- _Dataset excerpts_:
<<<<

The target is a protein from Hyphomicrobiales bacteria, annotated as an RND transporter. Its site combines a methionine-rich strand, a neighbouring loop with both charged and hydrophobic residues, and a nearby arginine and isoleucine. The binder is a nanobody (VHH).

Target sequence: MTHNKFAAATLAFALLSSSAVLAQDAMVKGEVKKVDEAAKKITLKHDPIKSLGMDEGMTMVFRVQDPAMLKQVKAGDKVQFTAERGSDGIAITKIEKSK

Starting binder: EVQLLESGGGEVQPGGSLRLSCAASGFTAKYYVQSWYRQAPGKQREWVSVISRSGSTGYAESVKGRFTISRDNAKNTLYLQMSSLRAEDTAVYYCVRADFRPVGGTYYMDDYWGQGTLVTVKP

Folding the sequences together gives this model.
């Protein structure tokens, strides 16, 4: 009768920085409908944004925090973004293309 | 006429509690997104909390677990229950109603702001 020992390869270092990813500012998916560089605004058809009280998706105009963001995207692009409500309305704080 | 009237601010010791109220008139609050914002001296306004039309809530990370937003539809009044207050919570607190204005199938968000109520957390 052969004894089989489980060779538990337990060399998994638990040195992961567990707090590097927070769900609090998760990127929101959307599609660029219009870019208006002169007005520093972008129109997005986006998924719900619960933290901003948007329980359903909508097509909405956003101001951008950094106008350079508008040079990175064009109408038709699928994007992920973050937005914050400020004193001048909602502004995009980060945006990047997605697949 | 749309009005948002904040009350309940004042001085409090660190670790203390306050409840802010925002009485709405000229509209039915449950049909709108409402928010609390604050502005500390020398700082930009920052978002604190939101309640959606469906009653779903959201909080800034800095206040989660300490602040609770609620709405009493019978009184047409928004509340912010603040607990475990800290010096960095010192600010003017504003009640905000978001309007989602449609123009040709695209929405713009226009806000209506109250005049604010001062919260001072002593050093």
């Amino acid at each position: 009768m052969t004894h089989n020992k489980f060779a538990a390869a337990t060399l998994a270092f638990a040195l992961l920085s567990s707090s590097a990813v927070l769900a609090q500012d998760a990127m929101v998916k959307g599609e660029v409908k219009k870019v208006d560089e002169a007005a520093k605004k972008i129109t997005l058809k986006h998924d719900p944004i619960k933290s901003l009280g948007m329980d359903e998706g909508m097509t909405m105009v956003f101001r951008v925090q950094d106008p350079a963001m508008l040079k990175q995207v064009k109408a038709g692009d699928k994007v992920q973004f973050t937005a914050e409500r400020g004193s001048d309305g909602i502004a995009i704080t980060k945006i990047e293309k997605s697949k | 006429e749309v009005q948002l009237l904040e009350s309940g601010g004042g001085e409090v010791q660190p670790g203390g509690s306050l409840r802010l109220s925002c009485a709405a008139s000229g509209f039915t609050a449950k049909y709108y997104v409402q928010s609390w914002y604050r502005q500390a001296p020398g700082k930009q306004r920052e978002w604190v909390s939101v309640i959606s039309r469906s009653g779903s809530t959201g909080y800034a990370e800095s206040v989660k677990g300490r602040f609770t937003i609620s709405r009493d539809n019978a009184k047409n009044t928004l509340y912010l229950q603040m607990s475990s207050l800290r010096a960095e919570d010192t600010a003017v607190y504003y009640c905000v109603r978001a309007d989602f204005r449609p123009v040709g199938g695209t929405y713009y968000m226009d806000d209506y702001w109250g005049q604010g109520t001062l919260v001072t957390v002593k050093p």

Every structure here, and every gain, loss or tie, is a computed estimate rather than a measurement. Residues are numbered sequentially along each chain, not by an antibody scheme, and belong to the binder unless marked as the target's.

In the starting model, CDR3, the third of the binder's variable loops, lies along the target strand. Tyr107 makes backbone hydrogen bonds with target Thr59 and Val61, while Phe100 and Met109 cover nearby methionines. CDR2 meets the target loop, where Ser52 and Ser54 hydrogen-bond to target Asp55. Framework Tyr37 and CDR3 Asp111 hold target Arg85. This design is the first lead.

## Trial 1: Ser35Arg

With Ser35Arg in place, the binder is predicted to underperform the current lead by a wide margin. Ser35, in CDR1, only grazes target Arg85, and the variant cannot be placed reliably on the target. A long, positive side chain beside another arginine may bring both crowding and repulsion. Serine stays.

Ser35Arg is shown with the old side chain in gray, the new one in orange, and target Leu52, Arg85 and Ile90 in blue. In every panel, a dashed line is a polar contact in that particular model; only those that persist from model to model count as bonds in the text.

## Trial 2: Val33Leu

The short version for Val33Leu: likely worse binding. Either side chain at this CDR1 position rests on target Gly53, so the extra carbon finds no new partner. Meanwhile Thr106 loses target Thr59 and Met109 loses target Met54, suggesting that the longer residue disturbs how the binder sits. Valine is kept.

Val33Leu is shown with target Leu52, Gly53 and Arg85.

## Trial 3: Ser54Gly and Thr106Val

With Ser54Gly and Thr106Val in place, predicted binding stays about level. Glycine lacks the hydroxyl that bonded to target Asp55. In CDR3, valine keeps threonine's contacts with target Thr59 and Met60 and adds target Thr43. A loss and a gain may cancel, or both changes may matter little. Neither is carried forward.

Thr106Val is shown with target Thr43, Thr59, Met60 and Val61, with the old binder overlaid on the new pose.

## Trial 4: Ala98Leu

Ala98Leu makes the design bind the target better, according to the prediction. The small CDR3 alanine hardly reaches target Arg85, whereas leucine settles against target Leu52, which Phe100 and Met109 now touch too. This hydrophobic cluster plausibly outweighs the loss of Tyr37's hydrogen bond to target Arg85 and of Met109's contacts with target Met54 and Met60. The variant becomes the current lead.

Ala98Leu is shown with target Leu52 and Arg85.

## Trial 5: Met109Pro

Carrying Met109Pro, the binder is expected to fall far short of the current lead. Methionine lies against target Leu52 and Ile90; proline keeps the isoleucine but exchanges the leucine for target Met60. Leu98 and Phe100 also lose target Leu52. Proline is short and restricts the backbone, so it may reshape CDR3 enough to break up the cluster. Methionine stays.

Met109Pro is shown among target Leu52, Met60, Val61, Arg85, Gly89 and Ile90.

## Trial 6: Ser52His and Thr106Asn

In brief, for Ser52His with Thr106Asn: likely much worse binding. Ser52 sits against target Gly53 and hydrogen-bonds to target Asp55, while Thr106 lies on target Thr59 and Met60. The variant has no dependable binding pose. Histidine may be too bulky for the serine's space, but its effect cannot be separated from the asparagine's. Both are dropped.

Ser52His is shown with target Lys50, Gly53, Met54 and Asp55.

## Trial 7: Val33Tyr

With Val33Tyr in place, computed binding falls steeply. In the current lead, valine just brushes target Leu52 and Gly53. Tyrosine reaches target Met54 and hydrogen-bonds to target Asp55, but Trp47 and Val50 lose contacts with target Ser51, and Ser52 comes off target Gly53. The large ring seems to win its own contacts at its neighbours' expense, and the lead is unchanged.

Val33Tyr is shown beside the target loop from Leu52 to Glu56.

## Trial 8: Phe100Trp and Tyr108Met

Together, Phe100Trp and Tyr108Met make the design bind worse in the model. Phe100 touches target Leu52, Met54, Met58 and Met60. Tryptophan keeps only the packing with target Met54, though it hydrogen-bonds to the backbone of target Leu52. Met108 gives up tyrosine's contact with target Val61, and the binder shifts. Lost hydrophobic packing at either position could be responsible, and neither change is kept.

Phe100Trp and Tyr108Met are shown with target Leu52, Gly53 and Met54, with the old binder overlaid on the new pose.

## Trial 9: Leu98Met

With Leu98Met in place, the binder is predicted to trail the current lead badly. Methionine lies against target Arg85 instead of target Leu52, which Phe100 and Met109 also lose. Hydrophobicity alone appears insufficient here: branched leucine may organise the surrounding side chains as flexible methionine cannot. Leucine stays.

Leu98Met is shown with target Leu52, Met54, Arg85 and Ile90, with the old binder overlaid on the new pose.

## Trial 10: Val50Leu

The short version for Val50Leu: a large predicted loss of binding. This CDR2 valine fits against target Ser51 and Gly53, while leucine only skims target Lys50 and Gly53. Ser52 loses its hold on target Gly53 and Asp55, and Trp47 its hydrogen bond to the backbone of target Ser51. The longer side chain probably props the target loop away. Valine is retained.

>>>>
<<<<

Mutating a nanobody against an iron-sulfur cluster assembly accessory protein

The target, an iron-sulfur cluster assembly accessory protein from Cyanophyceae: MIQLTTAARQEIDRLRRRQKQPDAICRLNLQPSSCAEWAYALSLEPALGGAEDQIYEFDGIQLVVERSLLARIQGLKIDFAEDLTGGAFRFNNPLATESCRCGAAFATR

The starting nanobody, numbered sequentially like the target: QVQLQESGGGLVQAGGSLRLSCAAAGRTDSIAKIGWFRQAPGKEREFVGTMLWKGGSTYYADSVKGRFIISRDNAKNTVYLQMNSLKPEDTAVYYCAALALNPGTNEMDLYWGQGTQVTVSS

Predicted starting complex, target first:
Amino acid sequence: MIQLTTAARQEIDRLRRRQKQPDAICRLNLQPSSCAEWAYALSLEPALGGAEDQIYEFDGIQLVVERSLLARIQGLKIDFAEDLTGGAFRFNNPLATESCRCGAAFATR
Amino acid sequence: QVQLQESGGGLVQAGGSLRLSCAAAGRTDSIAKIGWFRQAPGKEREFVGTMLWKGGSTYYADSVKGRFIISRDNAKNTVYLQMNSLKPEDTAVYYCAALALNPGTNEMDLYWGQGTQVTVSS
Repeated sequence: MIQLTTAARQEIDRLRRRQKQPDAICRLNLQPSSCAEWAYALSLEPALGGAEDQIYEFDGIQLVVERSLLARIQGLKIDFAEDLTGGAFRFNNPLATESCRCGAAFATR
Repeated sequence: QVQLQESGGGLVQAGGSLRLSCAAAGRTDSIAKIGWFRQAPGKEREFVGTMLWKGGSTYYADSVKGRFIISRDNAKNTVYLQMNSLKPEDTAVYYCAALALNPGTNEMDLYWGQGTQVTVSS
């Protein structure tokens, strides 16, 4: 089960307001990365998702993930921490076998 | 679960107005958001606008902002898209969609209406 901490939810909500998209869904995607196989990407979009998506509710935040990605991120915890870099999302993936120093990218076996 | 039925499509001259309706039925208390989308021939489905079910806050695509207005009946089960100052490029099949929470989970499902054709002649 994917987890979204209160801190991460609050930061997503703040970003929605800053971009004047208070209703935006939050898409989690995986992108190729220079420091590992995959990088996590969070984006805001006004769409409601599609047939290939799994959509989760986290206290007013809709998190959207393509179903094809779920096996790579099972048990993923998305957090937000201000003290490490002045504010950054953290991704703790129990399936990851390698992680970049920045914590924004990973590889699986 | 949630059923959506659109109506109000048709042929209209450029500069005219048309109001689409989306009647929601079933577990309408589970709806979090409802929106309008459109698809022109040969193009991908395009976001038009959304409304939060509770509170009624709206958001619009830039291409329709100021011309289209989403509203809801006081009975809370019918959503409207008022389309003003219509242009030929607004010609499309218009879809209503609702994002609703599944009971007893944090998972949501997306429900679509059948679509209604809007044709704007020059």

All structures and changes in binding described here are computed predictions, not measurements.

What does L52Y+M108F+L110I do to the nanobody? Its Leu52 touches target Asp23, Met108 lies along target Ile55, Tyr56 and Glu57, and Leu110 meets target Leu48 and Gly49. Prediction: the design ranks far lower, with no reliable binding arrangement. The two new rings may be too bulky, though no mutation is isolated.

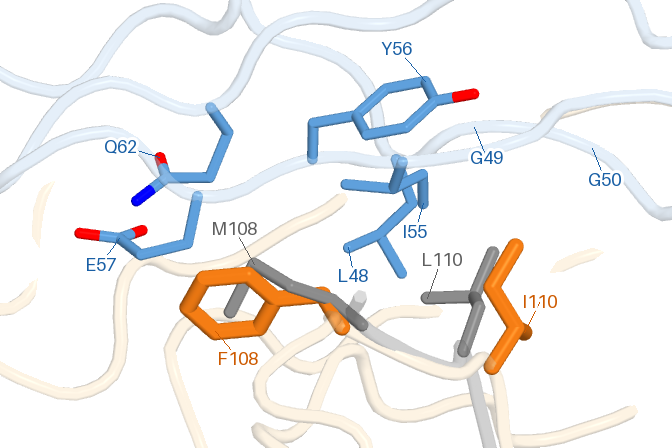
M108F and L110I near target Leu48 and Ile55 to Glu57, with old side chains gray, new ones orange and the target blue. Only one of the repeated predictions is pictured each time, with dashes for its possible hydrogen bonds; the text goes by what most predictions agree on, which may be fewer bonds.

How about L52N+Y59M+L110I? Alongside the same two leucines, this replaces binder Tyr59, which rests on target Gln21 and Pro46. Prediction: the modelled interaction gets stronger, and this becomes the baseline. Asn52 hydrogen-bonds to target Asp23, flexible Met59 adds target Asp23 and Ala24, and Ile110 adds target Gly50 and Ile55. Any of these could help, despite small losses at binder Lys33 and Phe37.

>>>>

- _Work to complete_: Return exactly the lines above, from the one with "All structures and" up to and including the one with "How about L52N+Y59M+L110I?", and include no pictures.

- _Result for this exercise_:
All structures and changes in binding described here are computed predictions, not measurements.

What does L52Y+M108F+L110I do to the nanobody? Its Leu52 touches target Asp23, Met108 lies along target Ile55, Tyr56 and Glu57, and Leu110 meets target Leu48 and Gly49. Prediction: the design ranks far lower, with no reliable binding arrangement. The two new rings may be too bulky, though no mutation is isolated.

M108F and L110I near target Leu48 and Ile55 to Glu57, with old side chains gray, new ones orange and the target blue. Only one of the repeated predictions is pictured each time, with dashes for its possible hydrogen bonds; the text goes by what most predictions agree on, which may be fewer bonds.

How about L52N+Y59M+L110I? Alongside the same two leucines, this replaces binder Tyr59, which rests on target Gln21 and Pro46. Prediction: the modelled interaction gets stronger, and this becomes the baseline. Asn52 hydrogen-bonds to target Asp23, flexible Met59 adds target Asp23 and Ala24, and Ile110 adds target Gly50 and Ile55. Any of these could help, despite small losses at binder Lys33 and Phe37.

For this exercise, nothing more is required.